Work item |
Your answer must be an exact copy of the records below, with no pictures in it.

=== Begin Enclosure ===

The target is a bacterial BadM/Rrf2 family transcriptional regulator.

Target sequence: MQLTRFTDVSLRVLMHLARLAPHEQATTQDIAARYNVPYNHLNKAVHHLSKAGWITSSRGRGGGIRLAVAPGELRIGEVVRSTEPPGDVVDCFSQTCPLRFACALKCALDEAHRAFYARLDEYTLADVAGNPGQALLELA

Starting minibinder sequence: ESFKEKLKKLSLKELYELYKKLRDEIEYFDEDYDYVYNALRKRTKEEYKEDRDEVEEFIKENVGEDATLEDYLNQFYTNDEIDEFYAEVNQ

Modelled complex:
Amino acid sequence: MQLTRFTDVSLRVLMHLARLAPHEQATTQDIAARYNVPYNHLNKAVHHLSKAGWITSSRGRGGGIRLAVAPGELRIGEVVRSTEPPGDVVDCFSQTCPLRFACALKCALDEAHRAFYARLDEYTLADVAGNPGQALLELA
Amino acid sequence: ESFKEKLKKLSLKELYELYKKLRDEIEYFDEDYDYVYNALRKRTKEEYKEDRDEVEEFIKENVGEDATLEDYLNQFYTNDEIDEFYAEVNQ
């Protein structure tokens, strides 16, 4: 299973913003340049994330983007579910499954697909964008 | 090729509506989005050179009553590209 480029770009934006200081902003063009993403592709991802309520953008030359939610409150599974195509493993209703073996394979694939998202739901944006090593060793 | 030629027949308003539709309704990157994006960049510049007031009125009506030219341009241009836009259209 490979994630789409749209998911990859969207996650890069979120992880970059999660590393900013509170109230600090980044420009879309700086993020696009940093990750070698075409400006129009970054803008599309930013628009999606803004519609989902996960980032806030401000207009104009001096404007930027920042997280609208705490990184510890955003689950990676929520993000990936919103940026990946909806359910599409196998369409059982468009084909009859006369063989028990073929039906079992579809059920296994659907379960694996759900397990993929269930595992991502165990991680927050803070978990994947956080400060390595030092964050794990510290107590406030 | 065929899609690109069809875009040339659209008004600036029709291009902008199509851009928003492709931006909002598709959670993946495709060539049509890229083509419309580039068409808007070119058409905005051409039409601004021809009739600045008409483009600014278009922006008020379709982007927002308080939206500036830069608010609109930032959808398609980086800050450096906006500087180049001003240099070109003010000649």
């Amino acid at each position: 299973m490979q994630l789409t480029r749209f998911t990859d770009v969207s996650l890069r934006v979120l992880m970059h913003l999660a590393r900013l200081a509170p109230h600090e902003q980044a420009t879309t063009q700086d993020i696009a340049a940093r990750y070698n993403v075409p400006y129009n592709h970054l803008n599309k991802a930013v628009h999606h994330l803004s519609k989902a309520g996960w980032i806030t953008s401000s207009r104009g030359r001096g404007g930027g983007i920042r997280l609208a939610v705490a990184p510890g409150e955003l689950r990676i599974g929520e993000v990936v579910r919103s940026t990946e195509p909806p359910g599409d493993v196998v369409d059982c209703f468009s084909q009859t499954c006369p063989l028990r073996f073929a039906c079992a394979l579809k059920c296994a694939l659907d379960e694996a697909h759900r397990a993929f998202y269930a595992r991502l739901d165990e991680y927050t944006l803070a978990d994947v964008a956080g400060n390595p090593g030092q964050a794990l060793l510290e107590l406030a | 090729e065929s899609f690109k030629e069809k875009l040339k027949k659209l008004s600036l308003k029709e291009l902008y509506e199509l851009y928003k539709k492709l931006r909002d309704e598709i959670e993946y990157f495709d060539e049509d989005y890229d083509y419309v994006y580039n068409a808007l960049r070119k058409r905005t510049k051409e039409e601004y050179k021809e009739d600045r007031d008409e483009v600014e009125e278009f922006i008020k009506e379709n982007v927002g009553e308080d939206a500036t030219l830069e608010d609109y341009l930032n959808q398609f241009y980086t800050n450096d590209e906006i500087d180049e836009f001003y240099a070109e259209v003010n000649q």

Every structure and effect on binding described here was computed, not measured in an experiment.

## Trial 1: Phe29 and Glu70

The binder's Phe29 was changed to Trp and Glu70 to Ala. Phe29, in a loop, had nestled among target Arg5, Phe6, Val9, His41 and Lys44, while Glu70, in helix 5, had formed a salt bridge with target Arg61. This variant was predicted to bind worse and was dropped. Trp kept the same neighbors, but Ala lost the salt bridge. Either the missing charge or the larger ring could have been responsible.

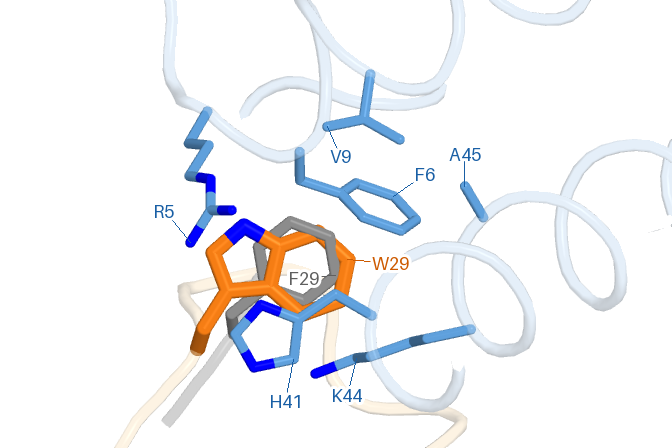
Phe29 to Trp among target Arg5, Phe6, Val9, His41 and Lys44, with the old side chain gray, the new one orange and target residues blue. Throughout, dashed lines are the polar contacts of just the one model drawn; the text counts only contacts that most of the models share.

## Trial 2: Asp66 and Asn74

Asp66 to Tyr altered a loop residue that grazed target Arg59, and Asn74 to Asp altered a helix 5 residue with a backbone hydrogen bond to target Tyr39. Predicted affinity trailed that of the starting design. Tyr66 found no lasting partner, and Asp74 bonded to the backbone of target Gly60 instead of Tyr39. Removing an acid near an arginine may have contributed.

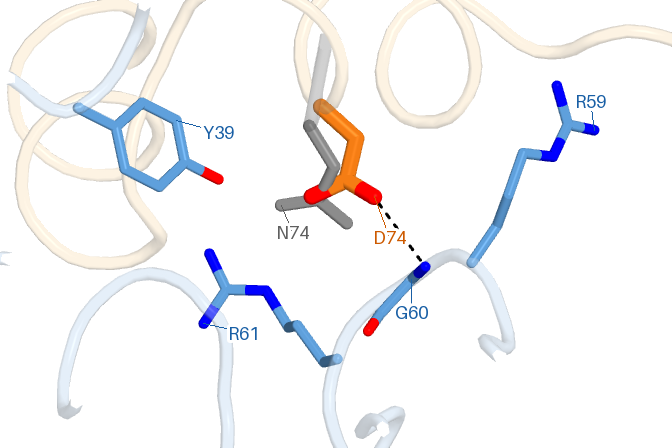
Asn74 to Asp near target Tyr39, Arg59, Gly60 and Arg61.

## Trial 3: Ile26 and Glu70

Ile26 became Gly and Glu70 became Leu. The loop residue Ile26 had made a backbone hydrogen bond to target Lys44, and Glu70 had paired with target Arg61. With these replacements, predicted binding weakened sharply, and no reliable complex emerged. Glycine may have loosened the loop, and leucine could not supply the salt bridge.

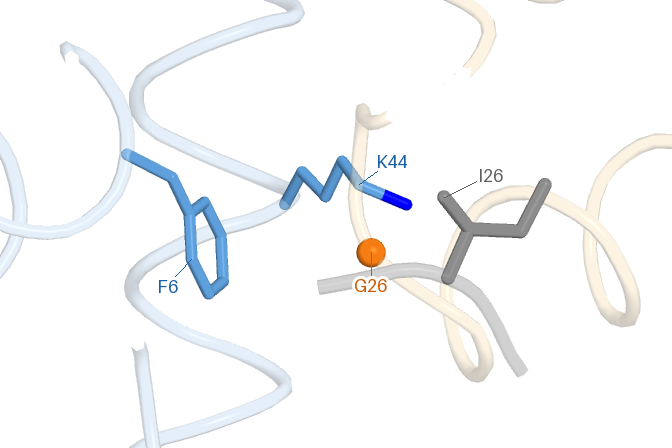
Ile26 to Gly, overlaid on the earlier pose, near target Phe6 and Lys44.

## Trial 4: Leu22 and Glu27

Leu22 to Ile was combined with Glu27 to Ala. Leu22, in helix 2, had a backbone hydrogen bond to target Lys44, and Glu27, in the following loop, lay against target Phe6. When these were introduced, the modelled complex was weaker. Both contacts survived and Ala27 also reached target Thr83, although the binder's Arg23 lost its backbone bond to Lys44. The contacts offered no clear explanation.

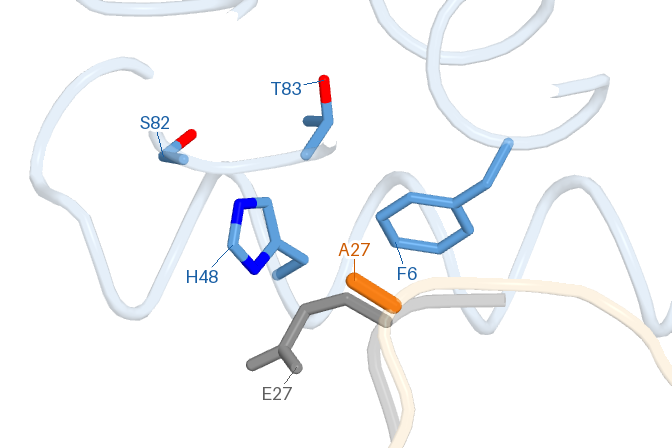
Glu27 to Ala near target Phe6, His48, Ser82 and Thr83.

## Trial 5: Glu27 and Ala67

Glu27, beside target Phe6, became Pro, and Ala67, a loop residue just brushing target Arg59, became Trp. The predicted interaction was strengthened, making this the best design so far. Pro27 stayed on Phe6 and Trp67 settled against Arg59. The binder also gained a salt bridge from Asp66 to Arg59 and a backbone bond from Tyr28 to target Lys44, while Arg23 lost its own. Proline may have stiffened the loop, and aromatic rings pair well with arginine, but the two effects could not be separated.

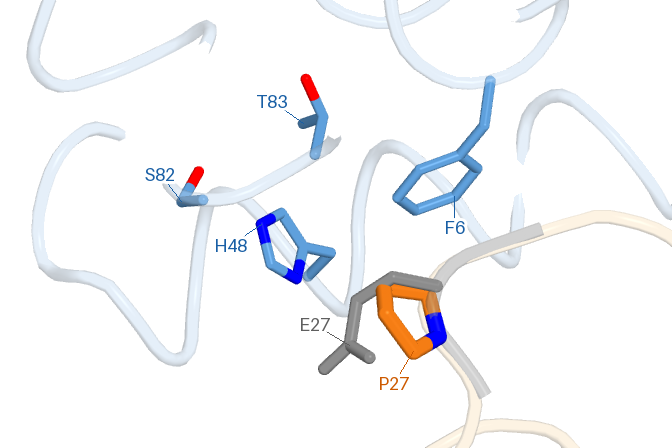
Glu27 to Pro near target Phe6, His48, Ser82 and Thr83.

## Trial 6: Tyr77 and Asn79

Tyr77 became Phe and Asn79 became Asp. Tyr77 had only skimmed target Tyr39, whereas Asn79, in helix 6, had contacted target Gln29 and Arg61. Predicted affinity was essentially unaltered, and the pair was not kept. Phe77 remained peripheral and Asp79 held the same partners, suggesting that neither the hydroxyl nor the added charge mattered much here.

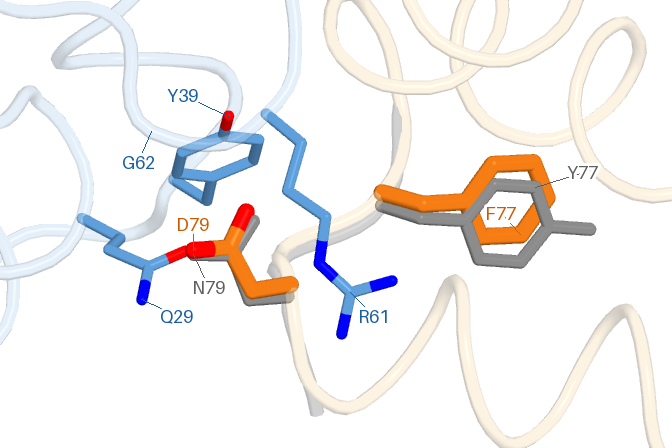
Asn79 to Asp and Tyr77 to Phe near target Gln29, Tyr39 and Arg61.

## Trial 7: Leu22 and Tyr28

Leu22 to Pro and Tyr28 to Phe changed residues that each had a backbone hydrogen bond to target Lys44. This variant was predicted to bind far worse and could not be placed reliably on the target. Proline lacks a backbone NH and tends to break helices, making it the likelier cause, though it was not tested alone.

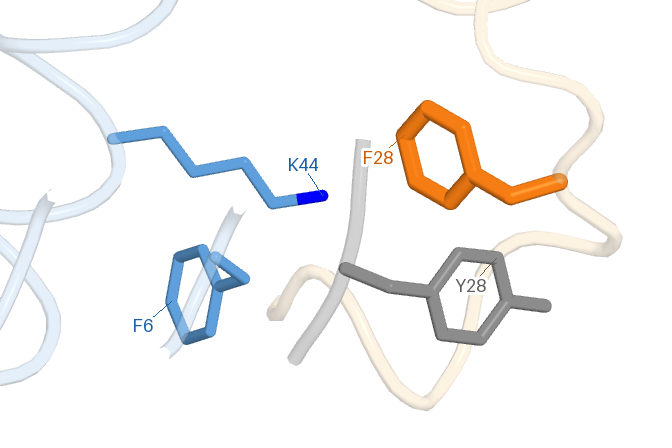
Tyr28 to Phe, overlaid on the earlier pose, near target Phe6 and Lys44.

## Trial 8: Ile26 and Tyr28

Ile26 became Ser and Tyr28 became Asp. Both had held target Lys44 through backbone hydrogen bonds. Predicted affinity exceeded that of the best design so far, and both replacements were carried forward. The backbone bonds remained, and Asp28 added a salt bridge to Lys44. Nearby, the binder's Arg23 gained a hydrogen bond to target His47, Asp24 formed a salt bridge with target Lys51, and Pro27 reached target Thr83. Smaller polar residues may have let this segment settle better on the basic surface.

=== End Enclosure ===

Solution to this exercise |
The target is a bacterial BadM/Rrf2 family transcriptional regulator.

Target sequence: MQLTRFTDVSLRVLMHLARLAPHEQATTQDIAARYNVPYNHLNKAVHHLSKAGWITSSRGRGGGIRLAVAPGELRIGEVVRSTEPPGDVVDCFSQTCPLRFACALKCALDEAHRAFYARLDEYTLADVAGNPGQALLELA

Starting minibinder sequence: ESFKEKLKKLSLKELYELYKKLRDEIEYFDEDYDYVYNALRKRTKEEYKEDRDEVEEFIKENVGEDATLEDYLNQFYTNDEIDEFYAEVNQ

Modelled complex:
Amino acid sequence: MQLTRFTDVSLRVLMHLARLAPHEQATTQDIAARYNVPYNHLNKAVHHLSKAGWITSSRGRGGGIRLAVAPGELRIGEVVRSTEPPGDVVDCFSQTCPLRFACALKCALDEAHRAFYARLDEYTLADVAGNPGQALLELA
Amino acid sequence: ESFKEKLKKLSLKELYELYKKLRDEIEYFDEDYDYVYNALRKRTKEEYKEDRDEVEEFIKENVGEDATLEDYLNQFYTNDEIDEFYAEVNQ
């Protein structure tokens, strides 16, 4: 299973913003340049994330983007579910499954697909964008 | 090729509506989005050179009553590209 480029770009934006200081902003063009993403592709991802309520953008030359939610409150599974195509493993209703073996394979694939998202739901944006090593060793 | 030629027949308003539709309704990157994006960049510049007031009125009506030219341009241009836009259209 490979994630789409749209998911990859969207996650890069979120992880970059999660590393900013509170109230600090980044420009879309700086993020696009940093990750070698075409400006129009970054803008599309930013628009999606803004519609989902996960980032806030401000207009104009001096404007930027920042997280609208705490990184510890955003689950990676929520993000990936919103940026990946909806359910599409196998369409059982468009084909009859006369063989028990073929039906079992579809059920296994659907379960694996759900397990993929269930595992991502165990991680927050803070978990994947956080400060390595030092964050794990510290107590406030 | 065929899609690109069809875009040339659209008004600036029709291009902008199509851009928003492709931006909002598709959670993946495709060539049509890229083509419309580039068409808007070119058409905005051409039409601004021809009739600045008409483009600014278009922006008020379709982007927002308080939206500036830069608010609109930032959808398609980086800050450096906006500087180049001003240099070109003010000649």
């Amino acid at each position: 299973m490979q994630l789409t480029r749209f998911t990859d770009v969207s996650l890069r934006v979120l992880m970059h913003l999660a590393r900013l200081a509170p109230h600090e902003q980044a420009t879309t063009q700086d993020i696009a340049a940093r990750y070698n993403v075409p400006y129009n592709h970054l803008n599309k991802a930013v628009h999606h994330l803004s519609k989902a309520g996960w980032i806030t953008s401000s207009r104009g030359r001096g404007g930027g983007i920042r997280l609208a939610v705490a990184p510890g409150e955003l689950r990676i599974g929520e993000v990936v579910r919103s940026t990946e195509p909806p359910g599409d493993v196998v369409d059982c209703f468009s084909q009859t499954c006369p063989l028990r073996f073929a039906c079992a394979l579809k059920c296994a694939l659907d379960e694996a697909h759900r397990a993929f998202y269930a595992r991502l739901d165990e991680y927050t944006l803070a978990d994947v964008a956080g400060n390595p090593g030092q964050a794990l060793l510290e107590l406030a | 090729e065929s899609f690109k030629e069809k875009l040339k027949k659209l008004s600036l308003k029709e291009l902008y509506e199509l851009y928003k539709k492709l931006r909002d309704e598709i959670e993946y990157f495709d060539e049509d989005y890229d083509y419309v994006y580039n068409a808007l960049r070119k058409r905005t510049k051409e039409e601004y050179k021809e009739d600045r007031d008409e483009v600014e009125e278009f922006i008020k009506e379709n982007v927002g009553e308080d939206a500036t030219l830069e608010d609109y341009l930032n959808q398609f241009y980086t800050n450096d590209e906006i500087d180049e836009f001003y240099a070109e259209v003010n000649q």

Every structure and effect on binding described here was computed, not measured in an experiment.

## Trial 1: Phe29 and Glu70

The binder's Phe29 was changed to Trp and Glu70 to Ala. Phe29, in a loop, had nestled among target Arg5, Phe6, Val9, His41 and Lys44, while Glu70, in helix 5, had formed a salt bridge with target Arg61. This variant was predicted to bind worse and was dropped. Trp kept the same neighbors, but Ala lost the salt bridge. Either the missing charge or the larger ring could have been responsible.

Phe29 to Trp among target Arg5, Phe6, Val9, His41 and Lys44, with the old side chain gray, the new one orange and target residues blue. Throughout, dashed lines are the polar contacts of just the one model drawn; the text counts only contacts that most of the models share.

## Trial 2: Asp66 and Asn74

Asp66 to Tyr altered a loop residue that grazed target Arg59, and Asn74 to Asp altered a helix 5 residue with a backbone hydrogen bond to target Tyr39. Predicted affinity trailed that of the starting design. Tyr66 found no lasting partner, and Asp74 bonded to the backbone of target Gly60 instead of Tyr39. Removing an acid near an arginine may have contributed.

Asn74 to Asp near target Tyr39, Arg59, Gly60 and Arg61.

## Trial 3: Ile26 and Glu70

Ile26 became Gly and Glu70 became Leu. The loop residue Ile26 had made a backbone hydrogen bond to target Lys44, and Glu70 had paired with target Arg61. With these replacements, predicted binding weakened sharply, and no reliable complex emerged. Glycine may have loosened the loop, and leucine could not supply the salt bridge.

Ile26 to Gly, overlaid on the earlier pose, near target Phe6 and Lys44.

## Trial 4: Leu22 and Glu27

Leu22 to Ile was combined with Glu27 to Ala. Leu22, in helix 2, had a backbone hydrogen bond to target Lys44, and Glu27, in the following loop, lay against target Phe6. When these were introduced, the modelled complex was weaker. Both contacts survived and Ala27 also reached target Thr83, although the binder's Arg23 lost its backbone bond to Lys44. The contacts offered no clear explanation.

Glu27 to Ala near target Phe6, His48, Ser82 and Thr83.

## Trial 5: Glu27 and Ala67

Glu27, beside target Phe6, became Pro, and Ala67, a loop residue just brushing target Arg59, became Trp. The predicted interaction was strengthened, making this the best design so far. Pro27 stayed on Phe6 and Trp67 settled against Arg59. The binder also gained a salt bridge from Asp66 to Arg59 and a backbone bond from Tyr28 to target Lys44, while Arg23 lost its own. Proline may have stiffened the loop, and aromatic rings pair well with arginine, but the two effects could not be separated.

Glu27 to Pro near target Phe6, His48, Ser82 and Thr83.

## Trial 6: Tyr77 and Asn79

Tyr77 became Phe and Asn79 became Asp. Tyr77 had only skimmed target Tyr39, whereas Asn79, in helix 6, had contacted target Gln29 and Arg61. Predicted affinity was essentially unaltered, and the pair was not kept. Phe77 remained peripheral and Asp79 held the same partners, suggesting that neither the hydroxyl nor the added charge mattered much here.

Asn79 to Asp and Tyr77 to Phe near target Gln29, Tyr39 and Arg61.

## Trial 7: Leu22 and Tyr28

Leu22 to Pro and Tyr28 to Phe changed residues that each had a backbone hydrogen bond to target Lys44. This variant was predicted to bind far worse and could not be placed reliably on the target. Proline lacks a backbone NH and tends to break helices, making it the likelier cause, though it was not tested alone.

Tyr28 to Phe, overlaid on the earlier pose, near target Phe6 and Lys44.

## Trial 8: Ile26 and Tyr28

Ile26 became Ser and Tyr28 became Asp. Both had held target Lys44 through backbone hydrogen bonds. Predicted affinity exceeded that of the best design so far, and both replacements were carried forward. The backbone bonds remained, and Asp28 added a salt bridge to Lys44. Nearby, the binder's Arg23 gained a hydrogen bond to target His47, Asp24 formed a salt bridge with target Lys51, and Pro27 reached target Thr83. Smaller polar residues may have let this segment settle better on the basic surface.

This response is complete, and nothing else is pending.